What needs to be done => What is needed here is an exact copy of every record below.

(The records begins)

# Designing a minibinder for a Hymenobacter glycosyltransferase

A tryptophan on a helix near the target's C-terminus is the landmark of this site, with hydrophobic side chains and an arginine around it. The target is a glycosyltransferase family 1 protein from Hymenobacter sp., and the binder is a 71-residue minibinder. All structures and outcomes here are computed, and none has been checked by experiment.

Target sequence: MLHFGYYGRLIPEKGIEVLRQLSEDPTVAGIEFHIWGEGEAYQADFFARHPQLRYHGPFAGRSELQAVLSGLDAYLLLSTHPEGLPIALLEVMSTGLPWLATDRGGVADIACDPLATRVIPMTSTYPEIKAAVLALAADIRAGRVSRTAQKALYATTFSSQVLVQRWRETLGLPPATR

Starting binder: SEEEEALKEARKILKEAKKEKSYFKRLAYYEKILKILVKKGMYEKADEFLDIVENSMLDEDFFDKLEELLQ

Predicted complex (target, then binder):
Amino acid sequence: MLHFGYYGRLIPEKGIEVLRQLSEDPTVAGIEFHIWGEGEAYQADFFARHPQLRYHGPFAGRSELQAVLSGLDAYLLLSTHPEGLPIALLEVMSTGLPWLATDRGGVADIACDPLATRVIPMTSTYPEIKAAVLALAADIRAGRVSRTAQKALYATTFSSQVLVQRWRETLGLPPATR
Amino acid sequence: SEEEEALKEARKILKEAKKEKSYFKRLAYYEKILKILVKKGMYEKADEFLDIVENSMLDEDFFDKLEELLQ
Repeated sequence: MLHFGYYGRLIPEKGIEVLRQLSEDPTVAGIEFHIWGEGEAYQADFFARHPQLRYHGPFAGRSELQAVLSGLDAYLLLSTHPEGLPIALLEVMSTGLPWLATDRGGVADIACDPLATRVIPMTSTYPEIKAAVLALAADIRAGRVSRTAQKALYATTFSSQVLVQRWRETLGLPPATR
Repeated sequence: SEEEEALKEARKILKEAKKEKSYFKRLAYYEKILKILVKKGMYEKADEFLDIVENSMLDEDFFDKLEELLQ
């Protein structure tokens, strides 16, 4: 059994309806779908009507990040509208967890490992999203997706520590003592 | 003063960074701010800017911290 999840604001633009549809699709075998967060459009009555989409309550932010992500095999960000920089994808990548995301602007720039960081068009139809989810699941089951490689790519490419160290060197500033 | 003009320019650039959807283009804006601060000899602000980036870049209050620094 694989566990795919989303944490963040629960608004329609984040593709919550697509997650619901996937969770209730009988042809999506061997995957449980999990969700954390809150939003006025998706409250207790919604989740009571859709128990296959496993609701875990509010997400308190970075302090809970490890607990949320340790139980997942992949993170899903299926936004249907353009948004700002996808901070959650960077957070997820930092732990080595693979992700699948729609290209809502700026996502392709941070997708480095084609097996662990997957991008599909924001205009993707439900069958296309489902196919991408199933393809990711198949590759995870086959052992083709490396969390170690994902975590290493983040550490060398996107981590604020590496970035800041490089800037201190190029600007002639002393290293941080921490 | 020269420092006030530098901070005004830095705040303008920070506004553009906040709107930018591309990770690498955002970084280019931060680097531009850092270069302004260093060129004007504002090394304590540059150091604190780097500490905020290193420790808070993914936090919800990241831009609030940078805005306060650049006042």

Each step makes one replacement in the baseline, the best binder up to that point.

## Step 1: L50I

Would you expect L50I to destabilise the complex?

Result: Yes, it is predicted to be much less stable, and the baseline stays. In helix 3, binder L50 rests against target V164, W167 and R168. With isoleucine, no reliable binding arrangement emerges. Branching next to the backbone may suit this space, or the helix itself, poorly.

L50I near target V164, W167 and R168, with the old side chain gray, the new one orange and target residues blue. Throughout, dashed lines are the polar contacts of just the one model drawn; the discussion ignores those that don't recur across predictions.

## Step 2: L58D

(The records ends)

The completed task =>
# Designing a minibinder for a Hymenobacter glycosyltransferase

A tryptophan on a helix near the target's C-terminus is the landmark of this site, with hydrophobic side chains and an arginine around it. The target is a glycosyltransferase family 1 protein from Hymenobacter sp., and the binder is a 71-residue minibinder. All structures and outcomes here are computed, and none has been checked by experiment.

Target sequence: MLHFGYYGRLIPEKGIEVLRQLSEDPTVAGIEFHIWGEGEAYQADFFARHPQLRYHGPFAGRSELQAVLSGLDAYLLLSTHPEGLPIALLEVMSTGLPWLATDRGGVADIACDPLATRVIPMTSTYPEIKAAVLALAADIRAGRVSRTAQKALYATTFSSQVLVQRWRETLGLPPATR

Starting binder: SEEEEALKEARKILKEAKKEKSYFKRLAYYEKILKILVKKGMYEKADEFLDIVENSMLDEDFFDKLEELLQ

Predicted complex (target, then binder):
Amino acid sequence: MLHFGYYGRLIPEKGIEVLRQLSEDPTVAGIEFHIWGEGEAYQADFFARHPQLRYHGPFAGRSELQAVLSGLDAYLLLSTHPEGLPIALLEVMSTGLPWLATDRGGVADIACDPLATRVIPMTSTYPEIKAAVLALAADIRAGRVSRTAQKALYATTFSSQVLVQRWRETLGLPPATR
Amino acid sequence: SEEEEALKEARKILKEAKKEKSYFKRLAYYEKILKILVKKGMYEKADEFLDIVENSMLDEDFFDKLEELLQ
Repeated sequence: MLHFGYYGRLIPEKGIEVLRQLSEDPTVAGIEFHIWGEGEAYQADFFARHPQLRYHGPFAGRSELQAVLSGLDAYLLLSTHPEGLPIALLEVMSTGLPWLATDRGGVADIACDPLATRVIPMTSTYPEIKAAVLALAADIRAGRVSRTAQKALYATTFSSQVLVQRWRETLGLPPATR
Repeated sequence: SEEEEALKEARKILKEAKKEKSYFKRLAYYEKILKILVKKGMYEKADEFLDIVENSMLDEDFFDKLEELLQ
């Protein structure tokens, strides 16, 4: 059994309806779908009507990040509208967890490992999203997706520590003592 | 003063960074701010800017911290 999840604001633009549809699709075998967060459009009555989409309550932010992500095999960000920089994808990548995301602007720039960081068009139809989810699941089951490689790519490419160290060197500033 | 003009320019650039959807283009804006601060000899602000980036870049209050620094 694989566990795919989303944490963040629960608004329609984040593709919550697509997650619901996937969770209730009988042809999506061997995957449980999990969700954390809150939003006025998706409250207790919604989740009571859709128990296959496993609701875990509010997400308190970075302090809970490890607990949320340790139980997942992949993170899903299926936004249907353009948004700002996808901070959650960077957070997820930092732990080595693979992700699948729609290209809502700026996502392709941070997708480095084609097996662990997957991008599909924001205009993707439900069958296309489902196919991408199933393809990711198949590759995870086959052992083709490396969390170690994902975590290493983040550490060398996107981590604020590496970035800041490089800037201190190029600007002639002393290293941080921490 | 020269420092006030530098901070005004830095705040303008920070506004553009906040709107930018591309990770690498955002970084280019931060680097531009850092270069302004260093060129004007504002090394304590540059150091604190780097500490905020290193420790808070993914936090919800990241831009609030940078805005306060650049006042």

Each step makes one replacement in the baseline, the best binder up to that point.

## Step 1: L50I

Would you expect L50I to destabilise the complex?

Result: Yes, it is predicted to be much less stable, and the baseline stays. In helix 3, binder L50 rests against target V164, W167 and R168. With isoleucine, no reliable binding arrangement emerges. Branching next to the backbone may suit this space, or the helix itself, poorly.

L50I near target V164, W167 and R168, with the old side chain gray, the new one orange and target residues blue. Throughout, dashed lines are the polar contacts of just the one model drawn; the discussion ignores those that don't recur across predictions.

## Step 2: L58D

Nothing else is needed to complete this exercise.